In fact, this latest oil find may allow Brazil to overtake all of the output of OPEC with the exception of Saudi Arabia. So this will be huge. It will provide a huge base going forward for them to divert some of that oil money into other viable investments so that they diversify their risks and income streams.
So what's a country to do with all of this newfound money?
It just keeps pouring in. Demand for their commodities continues to pump cash into their economy. They already have foreign exchange reserves that have doubled since 2006 to a whopping $195 billion.
Not bad for a country that had trouble paying back its debt not too many years ago.
The government has many options to consider. I think they've decided not to touch their reserves but instead to start a $20 billion sovereign wealth fund (SWF) that would take the cash and diversify it into many different investments.
For now, Brazil will take the proceeds from the recent bond sale and pay off more expensive debts. Then it will focus on the sovereign wealth fund, which will invest in U.S. dollars with part of that $20 billion.
Brazil also will take some of the $20 billion and buy fixed-income assets as well.
Brazil is becoming more solid all the time and as it diversifies its income streams the country is only going to do better and make a brighter, more stable future for its citizens.
I find it interesting that Brazil feels that buying dollars at this point in time is a worthwhile investment. You only buy things because you think they will go up in value, at least as far as investments are concerned.
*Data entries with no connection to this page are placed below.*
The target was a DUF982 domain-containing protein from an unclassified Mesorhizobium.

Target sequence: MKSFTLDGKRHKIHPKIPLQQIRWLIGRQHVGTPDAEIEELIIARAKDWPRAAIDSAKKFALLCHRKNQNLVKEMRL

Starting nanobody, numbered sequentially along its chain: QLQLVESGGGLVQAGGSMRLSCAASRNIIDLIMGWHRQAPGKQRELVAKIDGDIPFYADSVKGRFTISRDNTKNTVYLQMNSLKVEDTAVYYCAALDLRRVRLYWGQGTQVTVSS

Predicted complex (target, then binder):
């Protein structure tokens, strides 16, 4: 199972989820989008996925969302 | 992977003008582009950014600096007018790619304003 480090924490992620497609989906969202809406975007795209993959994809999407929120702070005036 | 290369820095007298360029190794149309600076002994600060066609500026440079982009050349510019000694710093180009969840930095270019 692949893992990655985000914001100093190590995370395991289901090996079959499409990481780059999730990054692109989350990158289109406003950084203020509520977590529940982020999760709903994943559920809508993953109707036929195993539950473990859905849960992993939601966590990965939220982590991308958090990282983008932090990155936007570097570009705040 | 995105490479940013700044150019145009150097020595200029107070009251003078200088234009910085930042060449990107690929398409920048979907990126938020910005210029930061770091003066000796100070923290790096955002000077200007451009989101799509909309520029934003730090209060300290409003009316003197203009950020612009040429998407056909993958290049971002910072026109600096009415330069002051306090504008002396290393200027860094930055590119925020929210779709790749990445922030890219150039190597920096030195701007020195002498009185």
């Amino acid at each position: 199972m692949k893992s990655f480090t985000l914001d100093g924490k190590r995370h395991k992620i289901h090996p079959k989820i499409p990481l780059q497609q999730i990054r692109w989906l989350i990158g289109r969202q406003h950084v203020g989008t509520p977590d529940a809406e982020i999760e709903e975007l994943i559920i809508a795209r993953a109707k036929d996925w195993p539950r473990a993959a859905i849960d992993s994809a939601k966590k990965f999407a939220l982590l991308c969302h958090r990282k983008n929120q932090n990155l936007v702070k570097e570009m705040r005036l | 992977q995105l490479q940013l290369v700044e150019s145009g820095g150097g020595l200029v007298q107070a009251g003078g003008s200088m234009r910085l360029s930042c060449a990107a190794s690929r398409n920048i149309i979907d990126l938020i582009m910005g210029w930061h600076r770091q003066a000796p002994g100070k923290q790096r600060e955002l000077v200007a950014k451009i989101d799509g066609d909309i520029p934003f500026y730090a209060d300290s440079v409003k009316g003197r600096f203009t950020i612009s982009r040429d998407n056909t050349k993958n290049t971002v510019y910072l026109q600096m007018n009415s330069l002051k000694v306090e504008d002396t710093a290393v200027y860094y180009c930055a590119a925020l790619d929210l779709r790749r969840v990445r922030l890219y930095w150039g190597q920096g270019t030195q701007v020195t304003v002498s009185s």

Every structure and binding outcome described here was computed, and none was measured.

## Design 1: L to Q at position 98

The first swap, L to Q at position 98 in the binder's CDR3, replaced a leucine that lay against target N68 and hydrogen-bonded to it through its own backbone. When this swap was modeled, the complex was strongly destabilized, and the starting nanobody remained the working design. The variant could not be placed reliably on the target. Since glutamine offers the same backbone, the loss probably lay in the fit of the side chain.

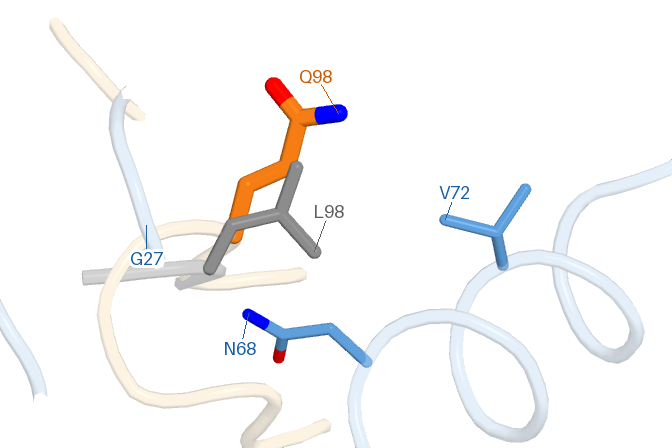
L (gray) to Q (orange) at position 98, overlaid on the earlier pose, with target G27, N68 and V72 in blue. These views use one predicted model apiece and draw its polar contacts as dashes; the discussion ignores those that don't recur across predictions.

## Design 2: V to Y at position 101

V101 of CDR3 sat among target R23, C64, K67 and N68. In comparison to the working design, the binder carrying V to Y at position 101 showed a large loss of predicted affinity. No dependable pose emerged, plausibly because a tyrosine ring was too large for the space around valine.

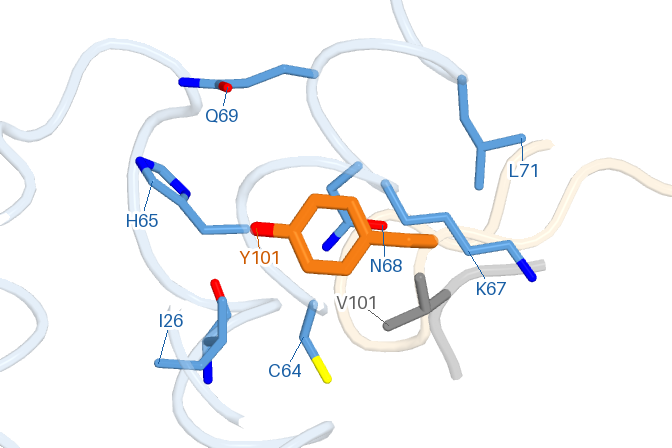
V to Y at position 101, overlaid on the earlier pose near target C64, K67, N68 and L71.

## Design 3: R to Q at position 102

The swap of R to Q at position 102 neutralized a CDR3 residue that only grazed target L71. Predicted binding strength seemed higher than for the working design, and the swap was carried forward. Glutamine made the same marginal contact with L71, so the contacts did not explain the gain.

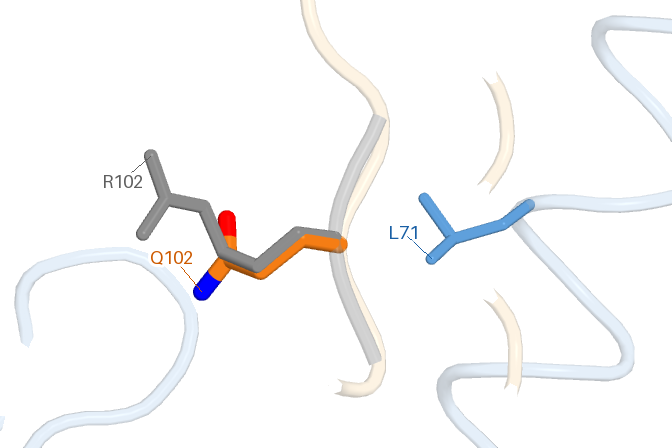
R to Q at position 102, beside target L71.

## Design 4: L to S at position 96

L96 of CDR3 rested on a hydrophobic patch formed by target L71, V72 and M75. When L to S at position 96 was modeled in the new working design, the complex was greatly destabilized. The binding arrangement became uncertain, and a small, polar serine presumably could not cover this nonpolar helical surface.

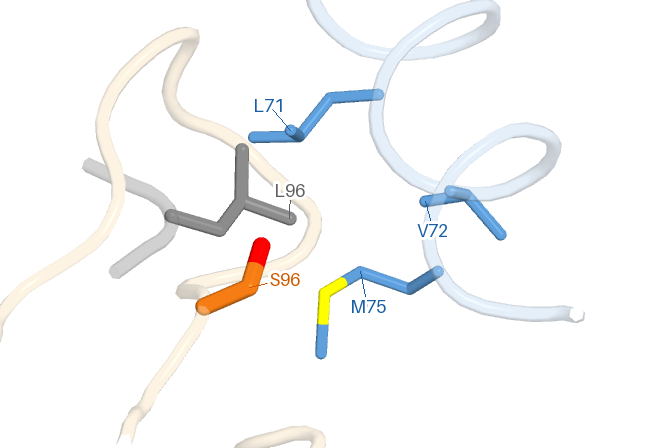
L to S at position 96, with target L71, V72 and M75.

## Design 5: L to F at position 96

Even commodity guru Jim Rogers thinks that there will be a dollar rally. But he estimates that it might only last a year. He's going to use that dollar rally to finally exit his dollar denominated assets, he says.
He also stated another reason why the U.S. dollar may rally for about a year, which is that America is a huge agricultural producer. If Rogers is right on agriculture, which he thinks will go up a lot, then a dollar rally would help America, relative to countries that don't have agriculture going for them.
So, in the near term, you can see that both Brazil and Jim Rogers are betting on the greenback. In the longer run, Rogers believes the commodity dollars (the Australian, New Zealand and Canadian dollars) will do better than those that aren't commodities exporters during this commodities boom.
In fact, he especially emphasized his Aussie dollar position. Since Brazil is also a "commodity currency," I believe the real will prosper right along with these others that Rogers mentions.
As Brazil's prosperity continues on exports of its high-flying commodities — like soy and sugar cane and, soon enough, crude oil — expect it to buy more dollars in the next year. Expect the euro and pound, too, to be weighed down in the next six to 12 months as dollar buying activity hits the EUR/USD and GBP/USD.
So, the U.S. dollar will do well in the upcoming months as the euro and pound have both reached extremes in their currencies that are unsustainable for now.
Even the foreign central banks want the dollar to grow against their currencies so that the pain felt by their exporters will die down. And, so far, this is exactly what we've seen over the last month or two as the euro has fallen over 650 pips (3.75 percent) against the dollar. Now that's a dollar rally!
Don't get me wrong. Over the years, the dollar will have problems. In the mean time, there's money to be made by investing in dollars over the coming months, possibly as long as a year.